But it turns out that for many of us, “value” has taken on a very different meaning.

Wealth is about more than money

More than half of those surveyed said they’d take a lower-paying job for a company that “better represents personal values or interests”.

Perhaps money is not as important, or at least as central as it once was, when it comes to a sense of well being or security.

89% of respondents said they wanted fulfilling work, 85% said they wanted the respect of their colleagues and 84% said values guided their career.

42% of Americans are convinced that money allows, or at least facilitates freedom. Another 23% wanted the flexibility finances allow. 18% saw money as opening opportunity. Only 10% saw money as a barometer of achievement.

At one level, money is all about the numbers.

But for some, the “bottom line” is only the beginning.

If money, at its most basic, is how we “pay” for things – money is at root, all about recognition and attention.

The retirement horizon

Whatever our age or career position, we are all irreversibly headed for that one destination; retirement.

But how ready are most of us for it?

One generally agreed-upon rule of thumb for what a person might need to retire comfortably is 10 times their pre-retirement-age annual income.

In other words, if you make $45,000 each year, you should have somewhere in the neighborhood of $450,000 in reserve for your retirement.

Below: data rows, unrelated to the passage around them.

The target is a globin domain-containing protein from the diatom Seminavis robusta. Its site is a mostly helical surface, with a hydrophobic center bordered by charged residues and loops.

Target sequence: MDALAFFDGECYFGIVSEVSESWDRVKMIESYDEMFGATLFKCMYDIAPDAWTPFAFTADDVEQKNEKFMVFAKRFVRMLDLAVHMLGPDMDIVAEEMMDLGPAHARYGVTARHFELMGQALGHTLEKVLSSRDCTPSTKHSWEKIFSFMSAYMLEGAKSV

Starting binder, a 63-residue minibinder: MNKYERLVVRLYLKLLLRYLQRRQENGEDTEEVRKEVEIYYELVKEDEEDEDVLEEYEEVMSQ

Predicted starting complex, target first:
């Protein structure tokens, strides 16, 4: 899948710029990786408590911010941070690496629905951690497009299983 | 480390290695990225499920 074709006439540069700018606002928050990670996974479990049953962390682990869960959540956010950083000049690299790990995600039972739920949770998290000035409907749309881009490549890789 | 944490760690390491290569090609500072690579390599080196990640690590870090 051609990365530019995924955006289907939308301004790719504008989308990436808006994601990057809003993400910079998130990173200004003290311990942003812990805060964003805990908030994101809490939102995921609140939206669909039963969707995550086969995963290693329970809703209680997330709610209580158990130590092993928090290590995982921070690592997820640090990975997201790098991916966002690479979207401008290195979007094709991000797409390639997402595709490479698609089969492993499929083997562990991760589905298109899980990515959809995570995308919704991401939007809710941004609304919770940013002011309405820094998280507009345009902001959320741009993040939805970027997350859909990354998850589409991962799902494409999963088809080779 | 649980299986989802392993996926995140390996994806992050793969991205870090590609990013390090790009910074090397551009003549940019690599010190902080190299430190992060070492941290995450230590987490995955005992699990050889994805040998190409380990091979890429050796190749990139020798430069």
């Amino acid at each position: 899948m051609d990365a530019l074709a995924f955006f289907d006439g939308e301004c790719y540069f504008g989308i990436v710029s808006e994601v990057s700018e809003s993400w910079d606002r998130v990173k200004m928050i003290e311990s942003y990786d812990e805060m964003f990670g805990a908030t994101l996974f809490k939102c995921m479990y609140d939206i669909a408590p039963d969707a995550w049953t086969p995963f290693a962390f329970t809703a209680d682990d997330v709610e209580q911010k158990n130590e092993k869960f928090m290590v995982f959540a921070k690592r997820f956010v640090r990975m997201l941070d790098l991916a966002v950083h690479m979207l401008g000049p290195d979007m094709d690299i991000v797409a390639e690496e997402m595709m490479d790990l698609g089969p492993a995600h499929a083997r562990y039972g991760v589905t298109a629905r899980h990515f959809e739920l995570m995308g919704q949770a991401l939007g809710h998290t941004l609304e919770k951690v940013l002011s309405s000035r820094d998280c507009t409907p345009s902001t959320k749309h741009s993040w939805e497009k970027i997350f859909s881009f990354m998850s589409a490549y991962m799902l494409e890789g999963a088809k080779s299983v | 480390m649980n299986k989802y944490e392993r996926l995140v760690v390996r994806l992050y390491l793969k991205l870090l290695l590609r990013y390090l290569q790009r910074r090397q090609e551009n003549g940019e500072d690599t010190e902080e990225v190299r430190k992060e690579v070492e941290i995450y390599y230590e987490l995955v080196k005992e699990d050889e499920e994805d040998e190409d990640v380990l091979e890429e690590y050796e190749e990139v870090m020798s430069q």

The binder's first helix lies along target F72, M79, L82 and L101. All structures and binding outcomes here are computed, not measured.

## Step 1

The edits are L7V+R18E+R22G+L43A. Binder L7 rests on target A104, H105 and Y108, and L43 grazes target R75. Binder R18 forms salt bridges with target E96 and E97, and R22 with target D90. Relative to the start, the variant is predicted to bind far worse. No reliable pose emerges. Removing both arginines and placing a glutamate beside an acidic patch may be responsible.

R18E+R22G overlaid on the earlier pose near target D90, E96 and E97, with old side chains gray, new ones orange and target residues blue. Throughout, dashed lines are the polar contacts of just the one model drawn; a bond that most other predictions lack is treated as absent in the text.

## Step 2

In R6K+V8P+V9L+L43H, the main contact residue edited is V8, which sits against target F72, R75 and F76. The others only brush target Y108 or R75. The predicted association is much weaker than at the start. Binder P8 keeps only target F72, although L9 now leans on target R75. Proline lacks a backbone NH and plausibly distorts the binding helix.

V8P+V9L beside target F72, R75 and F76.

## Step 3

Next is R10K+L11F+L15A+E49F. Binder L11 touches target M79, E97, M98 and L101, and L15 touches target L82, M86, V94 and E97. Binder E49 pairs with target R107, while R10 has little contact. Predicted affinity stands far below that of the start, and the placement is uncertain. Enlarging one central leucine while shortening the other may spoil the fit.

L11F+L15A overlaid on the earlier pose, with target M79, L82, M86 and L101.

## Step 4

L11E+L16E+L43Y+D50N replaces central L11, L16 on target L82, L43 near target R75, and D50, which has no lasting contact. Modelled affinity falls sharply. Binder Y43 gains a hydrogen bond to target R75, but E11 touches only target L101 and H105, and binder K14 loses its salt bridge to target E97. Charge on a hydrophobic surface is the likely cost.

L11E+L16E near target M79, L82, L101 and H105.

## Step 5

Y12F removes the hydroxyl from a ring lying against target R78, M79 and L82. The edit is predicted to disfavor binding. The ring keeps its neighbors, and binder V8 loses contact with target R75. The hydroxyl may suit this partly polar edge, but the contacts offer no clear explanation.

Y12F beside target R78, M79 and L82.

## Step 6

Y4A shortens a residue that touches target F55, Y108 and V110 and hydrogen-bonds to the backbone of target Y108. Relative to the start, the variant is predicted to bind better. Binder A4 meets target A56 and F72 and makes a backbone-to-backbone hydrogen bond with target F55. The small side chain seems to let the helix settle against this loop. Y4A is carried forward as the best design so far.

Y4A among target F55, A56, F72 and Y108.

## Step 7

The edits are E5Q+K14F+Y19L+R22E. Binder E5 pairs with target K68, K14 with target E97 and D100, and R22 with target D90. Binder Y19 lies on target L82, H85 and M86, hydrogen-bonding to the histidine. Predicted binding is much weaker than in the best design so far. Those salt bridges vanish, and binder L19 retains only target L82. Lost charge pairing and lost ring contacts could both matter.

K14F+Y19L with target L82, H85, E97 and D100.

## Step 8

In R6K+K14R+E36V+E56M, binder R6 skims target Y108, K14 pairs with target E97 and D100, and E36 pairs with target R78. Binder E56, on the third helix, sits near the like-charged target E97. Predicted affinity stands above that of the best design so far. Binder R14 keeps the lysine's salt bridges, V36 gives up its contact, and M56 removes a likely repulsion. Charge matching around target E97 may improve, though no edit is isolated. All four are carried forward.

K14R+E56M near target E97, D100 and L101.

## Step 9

More than half of us, according to a another recent survey respondents in or nearing retirement say they have less than $250,000 saved.

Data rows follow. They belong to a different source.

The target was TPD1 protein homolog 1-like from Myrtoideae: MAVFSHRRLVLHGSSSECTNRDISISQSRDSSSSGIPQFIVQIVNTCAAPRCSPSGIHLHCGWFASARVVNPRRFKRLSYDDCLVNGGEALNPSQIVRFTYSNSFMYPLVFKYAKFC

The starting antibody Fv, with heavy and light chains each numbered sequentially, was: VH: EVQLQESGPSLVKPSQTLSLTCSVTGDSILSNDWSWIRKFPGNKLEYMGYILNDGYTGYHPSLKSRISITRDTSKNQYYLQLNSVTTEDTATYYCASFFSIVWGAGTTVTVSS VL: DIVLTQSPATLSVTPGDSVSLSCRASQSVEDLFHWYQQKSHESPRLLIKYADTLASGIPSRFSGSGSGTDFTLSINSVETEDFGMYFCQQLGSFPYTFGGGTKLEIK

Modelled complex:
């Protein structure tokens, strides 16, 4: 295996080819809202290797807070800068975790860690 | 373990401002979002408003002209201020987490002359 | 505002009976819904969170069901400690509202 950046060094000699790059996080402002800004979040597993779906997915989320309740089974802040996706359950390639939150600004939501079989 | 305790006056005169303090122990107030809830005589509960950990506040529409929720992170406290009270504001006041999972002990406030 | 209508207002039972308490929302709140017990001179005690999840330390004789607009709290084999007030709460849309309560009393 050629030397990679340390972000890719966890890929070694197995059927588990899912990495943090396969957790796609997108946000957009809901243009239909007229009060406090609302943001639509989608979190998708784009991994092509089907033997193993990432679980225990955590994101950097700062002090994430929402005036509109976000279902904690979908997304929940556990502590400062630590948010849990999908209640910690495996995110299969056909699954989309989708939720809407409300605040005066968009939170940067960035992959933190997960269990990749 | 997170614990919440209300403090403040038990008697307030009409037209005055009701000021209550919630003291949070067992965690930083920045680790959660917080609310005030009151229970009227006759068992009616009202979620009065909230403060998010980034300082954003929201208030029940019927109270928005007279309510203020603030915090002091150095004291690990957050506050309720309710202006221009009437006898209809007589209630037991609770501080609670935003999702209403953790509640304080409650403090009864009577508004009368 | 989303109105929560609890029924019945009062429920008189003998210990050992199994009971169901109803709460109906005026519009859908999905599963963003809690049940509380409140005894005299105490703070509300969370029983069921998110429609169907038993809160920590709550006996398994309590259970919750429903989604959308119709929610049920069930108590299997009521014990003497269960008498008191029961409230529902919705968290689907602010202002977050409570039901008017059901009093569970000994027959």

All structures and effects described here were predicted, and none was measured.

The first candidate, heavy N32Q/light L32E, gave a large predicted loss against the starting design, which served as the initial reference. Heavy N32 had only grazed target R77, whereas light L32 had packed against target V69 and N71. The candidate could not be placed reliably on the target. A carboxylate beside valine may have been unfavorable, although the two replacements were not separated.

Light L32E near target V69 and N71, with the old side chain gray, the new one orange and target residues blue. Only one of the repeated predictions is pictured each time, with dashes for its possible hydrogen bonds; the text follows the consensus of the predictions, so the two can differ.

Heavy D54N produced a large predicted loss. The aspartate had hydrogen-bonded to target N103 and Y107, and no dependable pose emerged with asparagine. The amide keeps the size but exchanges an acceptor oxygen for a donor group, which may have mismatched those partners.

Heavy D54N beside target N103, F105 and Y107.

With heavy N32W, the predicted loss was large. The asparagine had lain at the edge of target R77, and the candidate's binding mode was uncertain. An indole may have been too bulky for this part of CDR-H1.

In most situations, $250,000 is a lot of money, but stretched over ten – or twenty – years, it’s not very much. Over ten years, that adds up to just under $70 a day. Over twenty years, its about $35 dollars a day.

An 8% rate of inflation, especially over time, can make a dramatic cut in our ability to pay our daily bills. Or keep our homes.

It’s not exact, but 8% times 12 years is right up against 100%.

But many of us have nowhere near that much in savings. According to a series of recent surveys, 22% of Americans have only $1,000 to $5,000 in savings. 51% of Americans have $5,000 or less in savings, while 35% have $1,000 or less. The average American’s monthly expenses are about $5,100 – and that’s not enough to cover an emergency.

And, as I can say from experience, emergencies are most likely to come when we least expect them – and generally cost far more than we might anticipate.

Replacing that dying appliance or repairing a car can demolish the best financial intentions – and budget. A savings account set aside for emergencies is your best buffer against these unforeseen events.

51% of Americans had less than three months’ worth of living expenses in their emergency funds, according to a Bankrate survey. That includes 25% who said they had no emergency savings at all.

No matter how old you are, start, or keep, saving.

There’s an old saying that budgeting is planning where your money goes instead of wondering where it went.

Just keeping track of your spending – and attempting to plan for future spending and saving can make a world of difference in your financial – and mental – well being.